Seslerde ise başka bir duygusal tuzak var. Mesela yaz tatillerinde sahilde yankılanan dalga sesi, sabahları mahallenin simitçisinin bağırışı, eski bir şarkının açılış notası… Birden, tam unuttum sanırken, hafızanın çekmecesinden fırlayıverir. Ama sesler, zamanın tozuna daha çabuk bulanır; tınısı bozulur, netliği azalır.
Kokularla ilgili bir başka ilginç taraf, beklenmedik yerlerde karşına çıkabilmeleri… Kalabalık bir otobüste, yanından geçen biri seni on yıl öncesine ışınlayabilir. O an, gerçek dünya ile hafızandaki dünya üst üste biner. Ses ise genelde bilinçli çağrılır; açarsın eski bir kaydı, izlersin bir videoyu, ya da yıllardır çalmadığın bir şarkıyı dinlersin.
Belki de bu yüzden kokular, hafızanın sinsi yolculuk biletleridir; habersizce seni alır götürür. Sesler ise biraz daha nazlıdır; onları çağırman gerekir.
En unutulmaz anılarımızda ikisi de rol oynar: İlk buluşmalarda parfüm kokusu, mezuniyet gününde çalan şarkı, çocukken uyuduğumuz yastıktaki deterjan kokusu, annenin mutfaktan gelen kaşık tıkırtısı… Hepsi birer zaman makinesi.

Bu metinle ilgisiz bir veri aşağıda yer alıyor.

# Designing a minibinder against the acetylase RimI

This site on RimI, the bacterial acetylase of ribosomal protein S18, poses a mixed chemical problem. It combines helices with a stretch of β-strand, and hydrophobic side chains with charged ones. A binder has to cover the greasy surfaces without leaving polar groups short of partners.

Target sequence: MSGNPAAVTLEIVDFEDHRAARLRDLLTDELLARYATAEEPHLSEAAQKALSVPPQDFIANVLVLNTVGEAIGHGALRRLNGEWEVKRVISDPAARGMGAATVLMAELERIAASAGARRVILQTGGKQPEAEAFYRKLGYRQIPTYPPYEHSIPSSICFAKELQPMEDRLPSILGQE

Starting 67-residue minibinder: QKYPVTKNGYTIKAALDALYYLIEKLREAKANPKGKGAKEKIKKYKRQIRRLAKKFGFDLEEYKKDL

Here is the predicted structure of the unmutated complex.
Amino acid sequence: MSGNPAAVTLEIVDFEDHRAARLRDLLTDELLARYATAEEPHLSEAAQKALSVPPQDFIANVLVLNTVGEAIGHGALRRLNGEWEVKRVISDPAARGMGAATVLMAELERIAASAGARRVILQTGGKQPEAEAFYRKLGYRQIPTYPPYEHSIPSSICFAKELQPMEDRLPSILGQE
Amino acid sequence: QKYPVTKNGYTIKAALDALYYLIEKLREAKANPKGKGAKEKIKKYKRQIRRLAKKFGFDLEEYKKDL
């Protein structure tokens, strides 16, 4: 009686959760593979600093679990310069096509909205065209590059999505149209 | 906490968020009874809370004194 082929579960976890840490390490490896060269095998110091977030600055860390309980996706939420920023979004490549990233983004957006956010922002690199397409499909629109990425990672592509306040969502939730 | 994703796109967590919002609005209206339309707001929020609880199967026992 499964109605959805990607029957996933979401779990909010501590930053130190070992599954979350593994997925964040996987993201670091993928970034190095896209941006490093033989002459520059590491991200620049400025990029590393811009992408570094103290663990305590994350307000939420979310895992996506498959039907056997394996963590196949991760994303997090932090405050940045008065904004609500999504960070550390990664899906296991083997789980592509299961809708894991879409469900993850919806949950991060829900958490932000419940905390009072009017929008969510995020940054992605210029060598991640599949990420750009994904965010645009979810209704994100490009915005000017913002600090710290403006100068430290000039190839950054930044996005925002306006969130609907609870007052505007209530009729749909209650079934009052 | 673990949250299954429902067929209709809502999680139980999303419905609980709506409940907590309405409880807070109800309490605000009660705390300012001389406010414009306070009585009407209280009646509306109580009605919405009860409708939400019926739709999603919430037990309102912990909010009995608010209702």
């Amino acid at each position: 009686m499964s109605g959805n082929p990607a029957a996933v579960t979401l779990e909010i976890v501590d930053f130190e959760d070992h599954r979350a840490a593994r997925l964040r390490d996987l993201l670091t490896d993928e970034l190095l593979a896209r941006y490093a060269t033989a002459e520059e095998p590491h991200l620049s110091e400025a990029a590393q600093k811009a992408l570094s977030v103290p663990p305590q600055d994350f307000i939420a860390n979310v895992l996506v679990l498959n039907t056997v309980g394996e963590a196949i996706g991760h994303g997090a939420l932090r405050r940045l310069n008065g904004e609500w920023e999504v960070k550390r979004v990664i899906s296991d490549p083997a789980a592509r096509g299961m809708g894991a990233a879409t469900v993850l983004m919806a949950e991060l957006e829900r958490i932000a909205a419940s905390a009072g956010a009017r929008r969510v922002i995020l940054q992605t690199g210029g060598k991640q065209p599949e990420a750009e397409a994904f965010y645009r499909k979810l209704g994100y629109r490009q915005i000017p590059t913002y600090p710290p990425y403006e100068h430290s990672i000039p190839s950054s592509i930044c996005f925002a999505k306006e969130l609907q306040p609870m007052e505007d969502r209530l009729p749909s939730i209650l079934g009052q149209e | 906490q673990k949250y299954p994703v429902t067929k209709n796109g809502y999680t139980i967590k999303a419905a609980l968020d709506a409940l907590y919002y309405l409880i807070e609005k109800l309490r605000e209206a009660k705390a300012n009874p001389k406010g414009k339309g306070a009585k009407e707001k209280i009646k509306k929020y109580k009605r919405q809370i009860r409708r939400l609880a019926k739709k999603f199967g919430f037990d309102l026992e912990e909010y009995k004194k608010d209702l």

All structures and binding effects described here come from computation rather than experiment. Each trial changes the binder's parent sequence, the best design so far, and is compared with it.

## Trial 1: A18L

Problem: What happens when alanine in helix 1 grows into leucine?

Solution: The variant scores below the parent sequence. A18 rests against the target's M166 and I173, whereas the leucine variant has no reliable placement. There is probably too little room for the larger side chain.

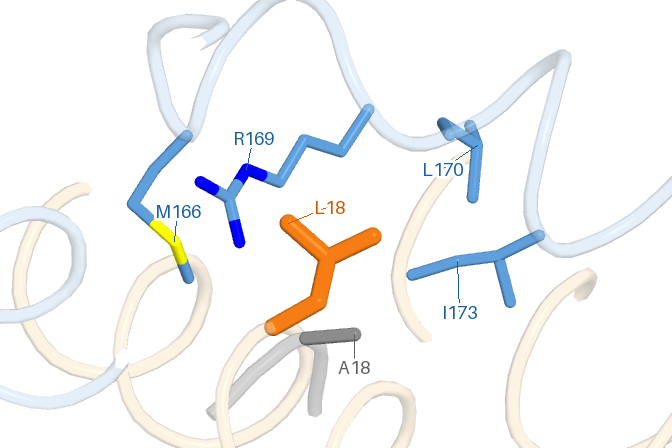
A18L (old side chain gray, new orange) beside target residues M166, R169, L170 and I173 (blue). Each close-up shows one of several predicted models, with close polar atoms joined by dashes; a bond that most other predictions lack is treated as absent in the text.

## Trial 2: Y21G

Sonuçta ses mi koku mu daha kalıcı, belki de önemli değil. Çünkü bazı anılar kokusuz, bazıları sessiz olmaz. Hafıza dediğimiz şey, bu ikisinin sessiz ittifakında saklıdır.
Birlikte küçük bir test yapalım:
Hafıza Testi: Koku mu, Ses mi?
Şimdi kendinle küçük bir yolculuğa çıkmaya hazır mısın? Gözlerini kapat ve soruları teker teker düşün:
1. Koku Sorusu:
Burnuna ilk gelen kokuyu düşün. Bu koku sana hangi yılı, hangi mevsimi ya da kimi hatırlatıyor?
2. Ses Sorusu:
Kulaklarında canlanan ilk sesi dinle. Bu bir insan sesi mi, bir şarkı mı, yoksa bir ortam gürültüsü mü? Nerede duymuştun?
3. Duygu Sorusu:
Bu koku ve ses, sende daha çok özlem mi uyandırıyor yoksa huzur mu?
4. Karar Sorusu:
Hangisi seni daha hızlı geçmişe götürdü: koku mu, ses mi?
Cevaplarını düşündüğünde, aslında hafızanın hangi kapısından içeri girdiğini göreceksin. Belki de fark edeceksin ki, anılarımızın yarısı burnumuzda, diğer yarısı kulaklarımızda saklı.